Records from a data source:
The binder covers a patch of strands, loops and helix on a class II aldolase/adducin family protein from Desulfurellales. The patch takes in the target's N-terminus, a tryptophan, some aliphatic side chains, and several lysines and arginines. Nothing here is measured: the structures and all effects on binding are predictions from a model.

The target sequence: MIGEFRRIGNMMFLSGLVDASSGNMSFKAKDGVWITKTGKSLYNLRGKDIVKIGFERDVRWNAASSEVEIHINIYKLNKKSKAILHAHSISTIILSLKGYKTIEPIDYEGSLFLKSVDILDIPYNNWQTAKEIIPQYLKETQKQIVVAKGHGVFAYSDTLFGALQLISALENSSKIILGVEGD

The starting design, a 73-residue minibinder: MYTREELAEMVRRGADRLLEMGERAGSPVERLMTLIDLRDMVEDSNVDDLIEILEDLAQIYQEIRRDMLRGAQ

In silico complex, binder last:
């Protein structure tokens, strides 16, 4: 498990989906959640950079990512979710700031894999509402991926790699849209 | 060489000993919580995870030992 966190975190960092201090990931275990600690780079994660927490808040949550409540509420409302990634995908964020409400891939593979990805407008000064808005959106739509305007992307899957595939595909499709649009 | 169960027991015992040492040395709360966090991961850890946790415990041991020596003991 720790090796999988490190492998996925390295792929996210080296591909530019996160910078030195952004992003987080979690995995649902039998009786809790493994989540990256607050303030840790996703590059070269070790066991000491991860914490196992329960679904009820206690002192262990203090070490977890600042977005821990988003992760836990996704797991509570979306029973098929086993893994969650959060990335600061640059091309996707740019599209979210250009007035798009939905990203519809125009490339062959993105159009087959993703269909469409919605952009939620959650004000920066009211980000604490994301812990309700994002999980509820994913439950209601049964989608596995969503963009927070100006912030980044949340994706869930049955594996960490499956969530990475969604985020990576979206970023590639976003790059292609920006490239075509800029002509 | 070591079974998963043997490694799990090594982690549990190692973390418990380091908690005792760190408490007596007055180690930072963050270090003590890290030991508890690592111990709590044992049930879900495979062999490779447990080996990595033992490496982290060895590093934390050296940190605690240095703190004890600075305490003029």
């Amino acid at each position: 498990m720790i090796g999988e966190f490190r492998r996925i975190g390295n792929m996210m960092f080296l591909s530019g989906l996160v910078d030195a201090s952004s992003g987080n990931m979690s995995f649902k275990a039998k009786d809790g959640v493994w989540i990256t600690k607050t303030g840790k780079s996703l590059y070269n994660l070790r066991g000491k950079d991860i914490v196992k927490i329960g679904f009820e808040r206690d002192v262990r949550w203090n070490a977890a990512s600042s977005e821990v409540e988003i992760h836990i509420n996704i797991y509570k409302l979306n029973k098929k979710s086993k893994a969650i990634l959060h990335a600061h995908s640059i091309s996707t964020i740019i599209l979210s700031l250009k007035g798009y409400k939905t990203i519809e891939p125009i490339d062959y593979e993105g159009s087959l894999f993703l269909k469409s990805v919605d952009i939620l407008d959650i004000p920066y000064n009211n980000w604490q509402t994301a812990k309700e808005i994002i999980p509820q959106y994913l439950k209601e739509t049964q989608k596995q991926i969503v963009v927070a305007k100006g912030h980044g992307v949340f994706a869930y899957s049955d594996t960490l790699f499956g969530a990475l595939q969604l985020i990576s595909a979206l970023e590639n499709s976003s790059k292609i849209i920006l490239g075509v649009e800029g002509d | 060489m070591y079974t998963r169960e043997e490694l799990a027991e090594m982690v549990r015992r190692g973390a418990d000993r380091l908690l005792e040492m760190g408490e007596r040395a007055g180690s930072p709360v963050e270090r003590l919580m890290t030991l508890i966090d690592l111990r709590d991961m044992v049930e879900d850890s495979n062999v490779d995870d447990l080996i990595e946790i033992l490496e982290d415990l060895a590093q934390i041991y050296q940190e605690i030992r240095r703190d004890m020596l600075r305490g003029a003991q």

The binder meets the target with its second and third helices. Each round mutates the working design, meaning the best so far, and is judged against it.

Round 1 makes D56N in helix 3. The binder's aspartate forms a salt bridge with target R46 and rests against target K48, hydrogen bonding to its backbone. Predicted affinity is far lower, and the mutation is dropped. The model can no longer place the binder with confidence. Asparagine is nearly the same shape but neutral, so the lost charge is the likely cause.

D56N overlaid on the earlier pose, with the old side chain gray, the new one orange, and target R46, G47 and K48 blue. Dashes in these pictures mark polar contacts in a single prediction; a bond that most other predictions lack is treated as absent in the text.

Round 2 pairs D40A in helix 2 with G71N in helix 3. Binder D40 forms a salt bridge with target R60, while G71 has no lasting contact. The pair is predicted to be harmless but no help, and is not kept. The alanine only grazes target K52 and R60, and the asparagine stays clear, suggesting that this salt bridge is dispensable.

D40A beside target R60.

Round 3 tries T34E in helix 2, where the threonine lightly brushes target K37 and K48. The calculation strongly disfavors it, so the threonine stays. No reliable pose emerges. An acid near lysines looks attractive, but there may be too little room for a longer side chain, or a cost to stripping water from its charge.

WHAT TO WORK ON: Would you please copy all lines in the data that contain the word "design"?

OUTPUT FOR THIS EXERCISE:
The starting design, a 73-residue minibinder: MYTREELAEMVRRGADRLLEMGERAGSPVERLMTLIDLRDMVEDSNVDDLIEILEDLAQIYQEIRRDMLRGAQ
The binder meets the target with its second and third helices. Each round mutates the working design, meaning the best so far, and is judged against it.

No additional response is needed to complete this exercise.